[Stored items]
•••
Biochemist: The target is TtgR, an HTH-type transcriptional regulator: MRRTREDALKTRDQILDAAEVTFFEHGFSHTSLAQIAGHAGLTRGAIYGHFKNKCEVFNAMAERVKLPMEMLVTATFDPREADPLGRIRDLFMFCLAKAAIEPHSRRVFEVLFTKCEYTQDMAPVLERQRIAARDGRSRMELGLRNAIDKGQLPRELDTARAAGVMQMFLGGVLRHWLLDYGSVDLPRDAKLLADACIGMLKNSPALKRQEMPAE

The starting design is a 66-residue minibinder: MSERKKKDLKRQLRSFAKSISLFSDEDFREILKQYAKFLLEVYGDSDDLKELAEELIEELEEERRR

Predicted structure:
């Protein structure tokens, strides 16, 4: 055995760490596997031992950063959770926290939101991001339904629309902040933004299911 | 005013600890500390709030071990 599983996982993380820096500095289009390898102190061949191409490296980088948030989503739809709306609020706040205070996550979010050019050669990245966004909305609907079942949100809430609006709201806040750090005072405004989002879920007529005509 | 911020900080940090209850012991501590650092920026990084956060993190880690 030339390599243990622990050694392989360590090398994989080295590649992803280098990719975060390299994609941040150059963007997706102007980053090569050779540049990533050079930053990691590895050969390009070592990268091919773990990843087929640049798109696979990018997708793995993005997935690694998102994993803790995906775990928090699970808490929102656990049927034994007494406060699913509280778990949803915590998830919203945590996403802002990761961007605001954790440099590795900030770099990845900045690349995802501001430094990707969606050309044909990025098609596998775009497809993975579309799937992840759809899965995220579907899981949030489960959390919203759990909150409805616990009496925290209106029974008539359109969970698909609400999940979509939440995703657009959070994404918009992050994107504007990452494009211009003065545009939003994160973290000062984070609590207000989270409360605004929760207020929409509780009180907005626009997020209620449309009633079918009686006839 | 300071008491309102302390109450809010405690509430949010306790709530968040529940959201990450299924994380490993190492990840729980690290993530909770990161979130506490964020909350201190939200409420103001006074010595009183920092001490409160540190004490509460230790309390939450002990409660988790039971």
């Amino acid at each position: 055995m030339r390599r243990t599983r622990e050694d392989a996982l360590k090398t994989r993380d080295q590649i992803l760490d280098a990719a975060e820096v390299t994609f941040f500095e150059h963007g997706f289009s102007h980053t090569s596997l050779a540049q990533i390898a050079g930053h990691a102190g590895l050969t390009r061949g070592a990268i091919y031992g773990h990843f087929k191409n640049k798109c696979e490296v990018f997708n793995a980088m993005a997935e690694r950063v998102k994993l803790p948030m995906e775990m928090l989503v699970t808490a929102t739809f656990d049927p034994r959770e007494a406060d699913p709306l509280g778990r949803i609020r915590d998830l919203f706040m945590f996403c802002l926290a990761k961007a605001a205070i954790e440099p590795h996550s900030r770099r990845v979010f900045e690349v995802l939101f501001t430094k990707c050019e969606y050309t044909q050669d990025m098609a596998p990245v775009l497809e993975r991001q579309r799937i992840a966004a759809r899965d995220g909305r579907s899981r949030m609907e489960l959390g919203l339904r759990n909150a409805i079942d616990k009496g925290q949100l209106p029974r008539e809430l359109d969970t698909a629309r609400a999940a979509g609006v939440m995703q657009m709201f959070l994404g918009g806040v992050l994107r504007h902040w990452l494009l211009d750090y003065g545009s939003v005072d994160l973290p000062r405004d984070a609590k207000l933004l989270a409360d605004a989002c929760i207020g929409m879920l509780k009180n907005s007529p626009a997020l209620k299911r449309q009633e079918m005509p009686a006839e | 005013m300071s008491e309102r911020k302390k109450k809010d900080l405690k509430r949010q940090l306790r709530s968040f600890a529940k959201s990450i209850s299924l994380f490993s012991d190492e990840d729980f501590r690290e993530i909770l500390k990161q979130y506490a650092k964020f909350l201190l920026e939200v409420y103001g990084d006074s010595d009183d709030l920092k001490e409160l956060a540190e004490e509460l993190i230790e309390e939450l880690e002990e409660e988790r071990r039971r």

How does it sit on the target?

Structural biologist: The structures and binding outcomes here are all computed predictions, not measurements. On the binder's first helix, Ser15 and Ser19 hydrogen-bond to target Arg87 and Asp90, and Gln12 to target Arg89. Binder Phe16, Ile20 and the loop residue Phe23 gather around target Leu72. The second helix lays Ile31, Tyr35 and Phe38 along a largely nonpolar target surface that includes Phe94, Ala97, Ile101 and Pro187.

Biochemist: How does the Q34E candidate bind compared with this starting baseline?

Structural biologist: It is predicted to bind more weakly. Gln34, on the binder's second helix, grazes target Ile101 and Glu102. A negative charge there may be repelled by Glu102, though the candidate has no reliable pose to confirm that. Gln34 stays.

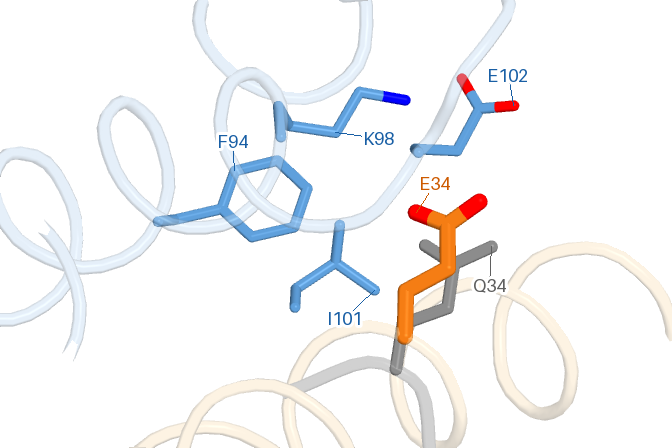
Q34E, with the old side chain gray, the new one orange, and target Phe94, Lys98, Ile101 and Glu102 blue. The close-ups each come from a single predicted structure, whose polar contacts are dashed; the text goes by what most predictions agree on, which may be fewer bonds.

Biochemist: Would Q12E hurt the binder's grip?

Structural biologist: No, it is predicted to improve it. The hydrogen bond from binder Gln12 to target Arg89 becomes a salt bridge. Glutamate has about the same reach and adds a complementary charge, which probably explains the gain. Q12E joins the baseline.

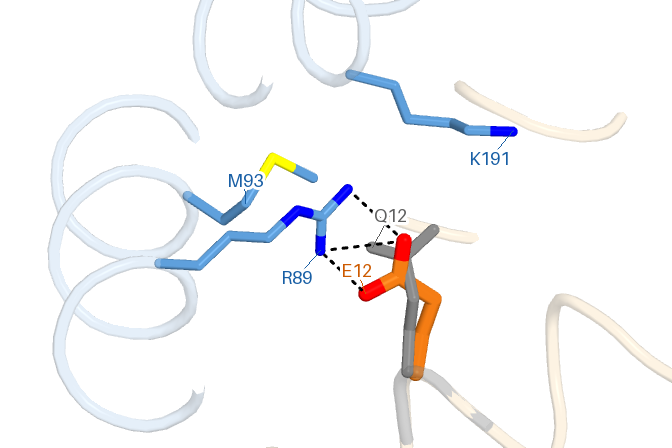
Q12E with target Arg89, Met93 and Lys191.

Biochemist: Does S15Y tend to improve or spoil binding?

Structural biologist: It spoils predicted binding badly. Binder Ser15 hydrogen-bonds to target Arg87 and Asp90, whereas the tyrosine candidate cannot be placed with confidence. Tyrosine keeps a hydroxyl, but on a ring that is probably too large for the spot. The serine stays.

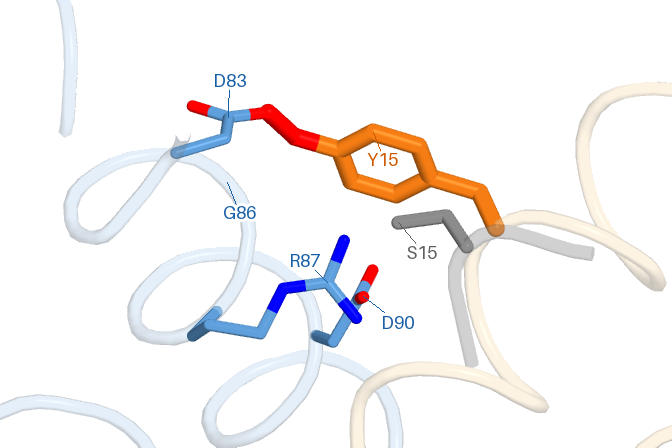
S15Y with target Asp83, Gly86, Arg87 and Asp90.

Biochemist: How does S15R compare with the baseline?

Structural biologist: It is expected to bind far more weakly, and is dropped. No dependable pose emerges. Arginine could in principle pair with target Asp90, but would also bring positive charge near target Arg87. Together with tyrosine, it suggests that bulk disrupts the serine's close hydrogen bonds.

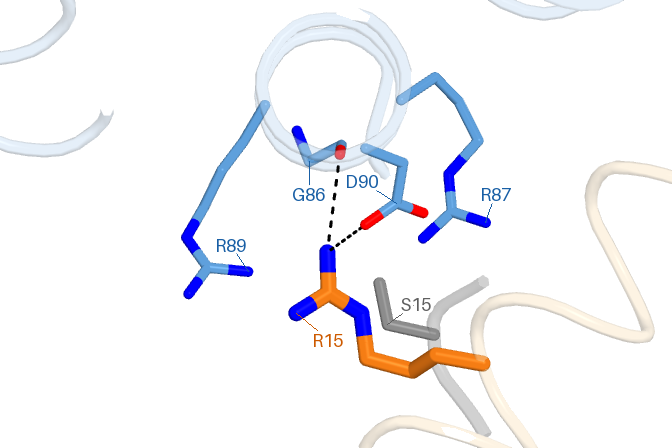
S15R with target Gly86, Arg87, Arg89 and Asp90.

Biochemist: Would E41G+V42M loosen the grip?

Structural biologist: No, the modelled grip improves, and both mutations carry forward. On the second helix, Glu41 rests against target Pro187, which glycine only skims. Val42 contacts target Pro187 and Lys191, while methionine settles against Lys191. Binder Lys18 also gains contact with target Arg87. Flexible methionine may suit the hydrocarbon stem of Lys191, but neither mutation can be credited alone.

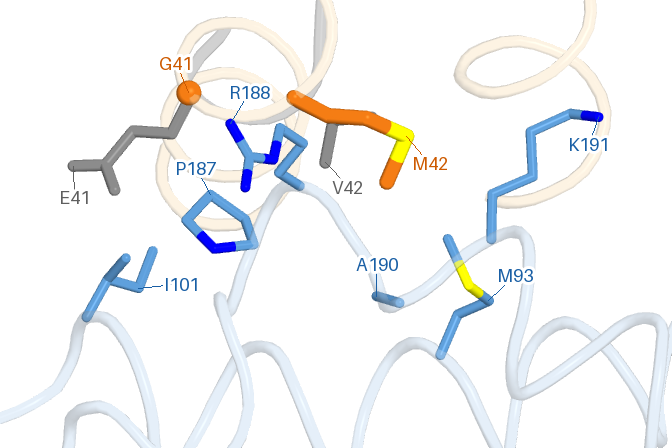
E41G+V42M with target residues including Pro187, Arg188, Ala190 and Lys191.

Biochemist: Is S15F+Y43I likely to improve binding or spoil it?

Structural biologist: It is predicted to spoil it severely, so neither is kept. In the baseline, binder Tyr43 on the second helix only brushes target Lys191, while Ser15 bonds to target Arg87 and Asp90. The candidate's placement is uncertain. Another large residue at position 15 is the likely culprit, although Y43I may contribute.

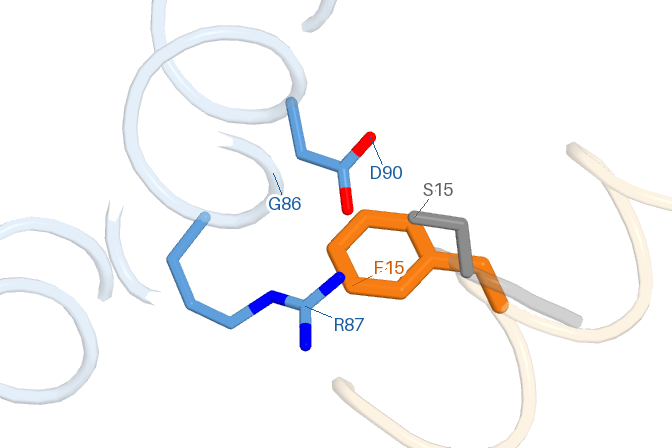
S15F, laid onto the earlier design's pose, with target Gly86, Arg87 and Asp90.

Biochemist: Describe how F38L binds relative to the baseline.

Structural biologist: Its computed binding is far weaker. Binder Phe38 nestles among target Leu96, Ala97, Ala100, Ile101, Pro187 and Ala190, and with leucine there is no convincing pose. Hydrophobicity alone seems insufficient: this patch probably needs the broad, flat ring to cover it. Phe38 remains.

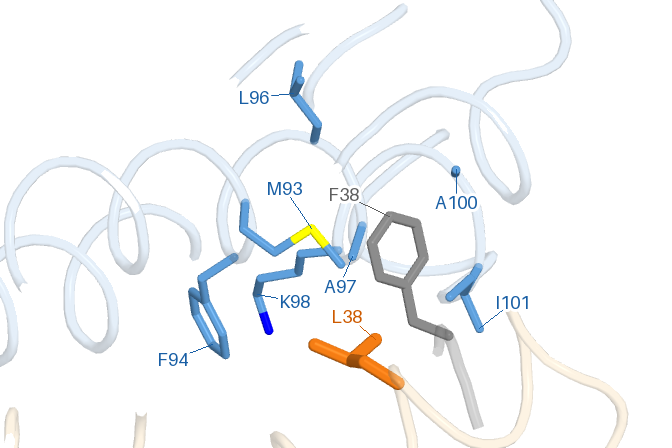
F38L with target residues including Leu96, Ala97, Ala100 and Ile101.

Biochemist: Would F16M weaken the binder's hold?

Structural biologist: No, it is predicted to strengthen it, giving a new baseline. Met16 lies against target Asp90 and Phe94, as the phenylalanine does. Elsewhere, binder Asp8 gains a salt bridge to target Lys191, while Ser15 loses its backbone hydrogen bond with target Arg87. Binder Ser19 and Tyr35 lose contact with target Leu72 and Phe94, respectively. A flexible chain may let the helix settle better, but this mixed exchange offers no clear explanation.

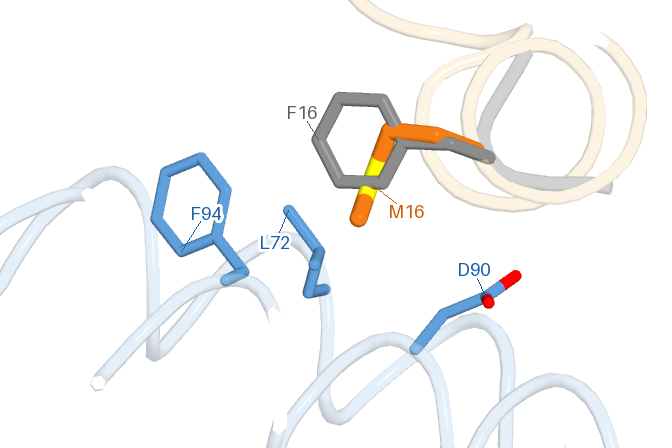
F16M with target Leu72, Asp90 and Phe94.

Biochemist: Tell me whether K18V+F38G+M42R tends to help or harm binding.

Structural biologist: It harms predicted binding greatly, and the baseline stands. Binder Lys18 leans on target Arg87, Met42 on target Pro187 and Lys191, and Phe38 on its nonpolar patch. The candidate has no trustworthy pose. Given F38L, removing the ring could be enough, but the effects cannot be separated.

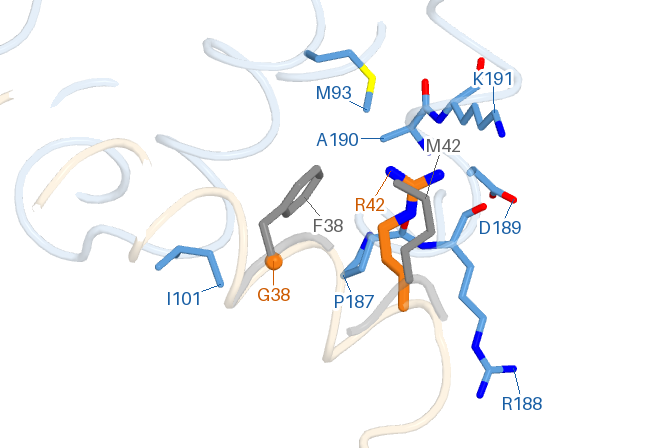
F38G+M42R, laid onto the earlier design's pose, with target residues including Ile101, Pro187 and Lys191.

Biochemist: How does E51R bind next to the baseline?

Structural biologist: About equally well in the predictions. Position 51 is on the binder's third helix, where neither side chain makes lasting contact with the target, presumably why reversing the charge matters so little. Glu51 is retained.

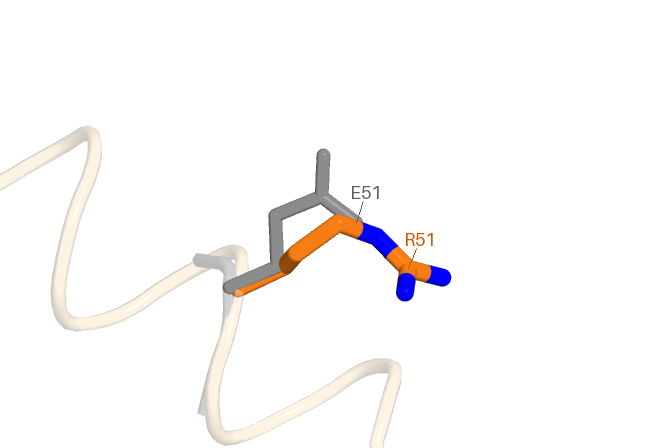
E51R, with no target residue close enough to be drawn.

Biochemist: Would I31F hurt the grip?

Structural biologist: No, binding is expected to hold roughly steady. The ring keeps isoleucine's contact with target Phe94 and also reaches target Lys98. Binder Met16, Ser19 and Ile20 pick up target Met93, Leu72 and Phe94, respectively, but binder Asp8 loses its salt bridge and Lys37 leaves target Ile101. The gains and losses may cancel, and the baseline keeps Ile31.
•••
§ **TASK DETAILS**: Would you filter the entries above and keep each line that has the word "earlier"?

§ **WRITTEN ANSWER**:
S15F, laid onto the earlier design's pose, with target Gly86, Arg87 and Asp90.
F38G+M42R, laid onto the earlier design's pose, with target residues including Ile101, Pro187 and Lys191.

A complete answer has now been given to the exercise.